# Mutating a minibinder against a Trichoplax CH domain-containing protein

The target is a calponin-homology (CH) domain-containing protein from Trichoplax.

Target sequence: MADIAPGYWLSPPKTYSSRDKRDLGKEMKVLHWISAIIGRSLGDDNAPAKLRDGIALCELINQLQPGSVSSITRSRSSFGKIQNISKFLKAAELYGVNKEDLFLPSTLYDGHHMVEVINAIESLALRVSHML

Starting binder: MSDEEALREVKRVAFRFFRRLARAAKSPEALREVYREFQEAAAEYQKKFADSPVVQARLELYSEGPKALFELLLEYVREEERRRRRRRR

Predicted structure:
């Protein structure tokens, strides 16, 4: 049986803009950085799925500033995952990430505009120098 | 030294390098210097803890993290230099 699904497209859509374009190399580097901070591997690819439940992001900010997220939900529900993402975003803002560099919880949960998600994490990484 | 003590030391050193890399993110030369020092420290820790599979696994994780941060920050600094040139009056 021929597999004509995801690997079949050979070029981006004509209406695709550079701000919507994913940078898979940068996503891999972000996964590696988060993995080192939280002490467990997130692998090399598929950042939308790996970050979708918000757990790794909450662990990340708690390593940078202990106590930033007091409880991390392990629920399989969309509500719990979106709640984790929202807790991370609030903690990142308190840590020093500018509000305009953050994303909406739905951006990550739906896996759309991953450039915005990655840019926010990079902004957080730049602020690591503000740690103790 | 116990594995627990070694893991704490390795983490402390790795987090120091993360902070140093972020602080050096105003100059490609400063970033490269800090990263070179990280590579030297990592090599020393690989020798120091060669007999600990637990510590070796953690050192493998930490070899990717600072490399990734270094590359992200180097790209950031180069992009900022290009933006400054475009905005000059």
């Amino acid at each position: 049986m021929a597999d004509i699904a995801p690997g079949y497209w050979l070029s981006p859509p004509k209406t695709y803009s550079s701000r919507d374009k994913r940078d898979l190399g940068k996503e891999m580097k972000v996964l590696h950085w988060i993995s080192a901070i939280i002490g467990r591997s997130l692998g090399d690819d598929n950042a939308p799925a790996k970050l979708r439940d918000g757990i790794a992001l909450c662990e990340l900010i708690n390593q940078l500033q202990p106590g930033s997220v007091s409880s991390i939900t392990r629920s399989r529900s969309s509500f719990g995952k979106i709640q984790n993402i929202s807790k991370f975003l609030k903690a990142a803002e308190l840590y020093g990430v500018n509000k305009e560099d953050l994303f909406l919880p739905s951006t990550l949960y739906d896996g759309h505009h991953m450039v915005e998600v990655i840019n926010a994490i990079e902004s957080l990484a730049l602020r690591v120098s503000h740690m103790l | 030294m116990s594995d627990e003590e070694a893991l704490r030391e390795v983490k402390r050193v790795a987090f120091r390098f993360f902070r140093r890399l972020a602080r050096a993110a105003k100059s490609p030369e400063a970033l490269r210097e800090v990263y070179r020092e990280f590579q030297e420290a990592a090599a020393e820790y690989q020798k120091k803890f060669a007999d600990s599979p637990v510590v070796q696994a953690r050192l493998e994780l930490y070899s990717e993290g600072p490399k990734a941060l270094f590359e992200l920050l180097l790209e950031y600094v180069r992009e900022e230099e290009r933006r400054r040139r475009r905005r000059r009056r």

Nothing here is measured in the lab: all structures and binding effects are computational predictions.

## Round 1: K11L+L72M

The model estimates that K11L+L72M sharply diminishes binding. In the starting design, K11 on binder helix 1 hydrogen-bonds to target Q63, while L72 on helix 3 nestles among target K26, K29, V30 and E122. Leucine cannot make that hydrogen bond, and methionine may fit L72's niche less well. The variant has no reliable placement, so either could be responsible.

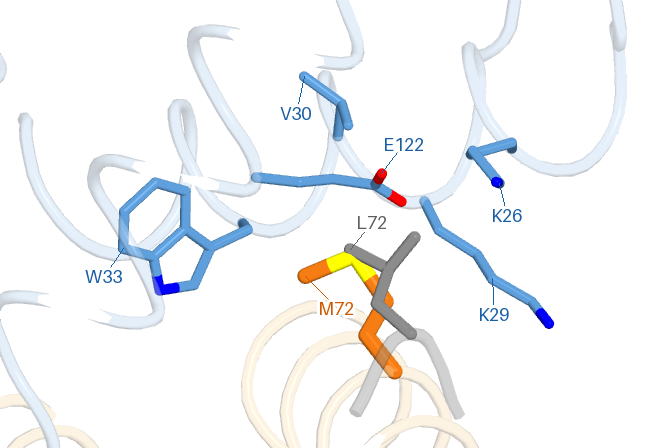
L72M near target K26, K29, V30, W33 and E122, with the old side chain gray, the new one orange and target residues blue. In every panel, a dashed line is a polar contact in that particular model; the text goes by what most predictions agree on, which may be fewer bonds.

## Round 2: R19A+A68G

****************

GOAL OF THE EXERCISE: Pictures do not belong in the copy. Output all of the records exactly.

PROBLEM SOLUTION:
# Mutating a minibinder against a Trichoplax CH domain-containing protein

The target is a calponin-homology (CH) domain-containing protein from Trichoplax.

Target sequence: MADIAPGYWLSPPKTYSSRDKRDLGKEMKVLHWISAIIGRSLGDDNAPAKLRDGIALCELINQLQPGSVSSITRSRSSFGKIQNISKFLKAAELYGVNKEDLFLPSTLYDGHHMVEVINAIESLALRVSHML

Starting binder: MSDEEALREVKRVAFRFFRRLARAAKSPEALREVYREFQEAAAEYQKKFADSPVVQARLELYSEGPKALFELLLEYVREEERRRRRRRR

Predicted structure:
């Protein structure tokens, strides 16, 4: 049986803009950085799925500033995952990430505009120098 | 030294390098210097803890993290230099 699904497209859509374009190399580097901070591997690819439940992001900010997220939900529900993402975003803002560099919880949960998600994490990484 | 003590030391050193890399993110030369020092420290820790599979696994994780941060920050600094040139009056 021929597999004509995801690997079949050979070029981006004509209406695709550079701000919507994913940078898979940068996503891999972000996964590696988060993995080192939280002490467990997130692998090399598929950042939308790996970050979708918000757990790794909450662990990340708690390593940078202990106590930033007091409880991390392990629920399989969309509500719990979106709640984790929202807790991370609030903690990142308190840590020093500018509000305009953050994303909406739905951006990550739906896996759309991953450039915005990655840019926010990079902004957080730049602020690591503000740690103790 | 116990594995627990070694893991704490390795983490402390790795987090120091993360902070140093972020602080050096105003100059490609400063970033490269800090990263070179990280590579030297990592090599020393690989020798120091060669007999600990637990510590070796953690050192493998930490070899990717600072490399990734270094590359992200180097790209950031180069992009900022290009933006400054475009905005000059």
């Amino acid at each position: 049986m021929a597999d004509i699904a995801p690997g079949y497209w050979l070029s981006p859509p004509k209406t695709y803009s550079s701000r919507d374009k994913r940078d898979l190399g940068k996503e891999m580097k972000v996964l590696h950085w988060i993995s080192a901070i939280i002490g467990r591997s997130l692998g090399d690819d598929n950042a939308p799925a790996k970050l979708r439940d918000g757990i790794a992001l909450c662990e990340l900010i708690n390593q940078l500033q202990p106590g930033s997220v007091s409880s991390i939900t392990r629920s399989r529900s969309s509500f719990g995952k979106i709640q984790n993402i929202s807790k991370f975003l609030k903690a990142a803002e308190l840590y020093g990430v500018n509000k305009e560099d953050l994303f909406l919880p739905s951006t990550l949960y739906d896996g759309h505009h991953m450039v915005e998600v990655i840019n926010a994490i990079e902004s957080l990484a730049l602020r690591v120098s503000h740690m103790l | 030294m116990s594995d627990e003590e070694a893991l704490r030391e390795v983490k402390r050193v790795a987090f120091r390098f993360f902070r140093r890399l972020a602080r050096a993110a105003k100059s490609p030369e400063a970033l490269r210097e800090v990263y070179r020092e990280f590579q030297e420290a990592a090599a020393e820790y690989q020798k120091k803890f060669a007999d600990s599979p637990v510590v070796q696994a953690r050192l493998e994780l930490y070899s990717e993290g600072p490399k990734a941060l270094f590359e992200l920050l180097l790209e950031y600094v180069r992009e900022e230099e290009r933006r400054r040139r475009r905005r000059r009056r």

Nothing here is measured in the lab: all structures and binding effects are computational predictions.

## Round 1: K11L+L72M

The model estimates that K11L+L72M sharply diminishes binding. In the starting design, K11 on binder helix 1 hydrogen-bonds to target Q63, while L72 on helix 3 nestles among target K26, K29, V30 and E122. Leucine cannot make that hydrogen bond, and methionine may fit L72's niche less well. The variant has no reliable placement, so either could be responsible.

L72M near target K26, K29, V30, W33 and E122, with the old side chain gray, the new one orange and target residues blue. In every panel, a dashed line is a polar contact in that particular model; the text goes by what most predictions agree on, which may be fewer bonds.

## Round 2: R19A+A68G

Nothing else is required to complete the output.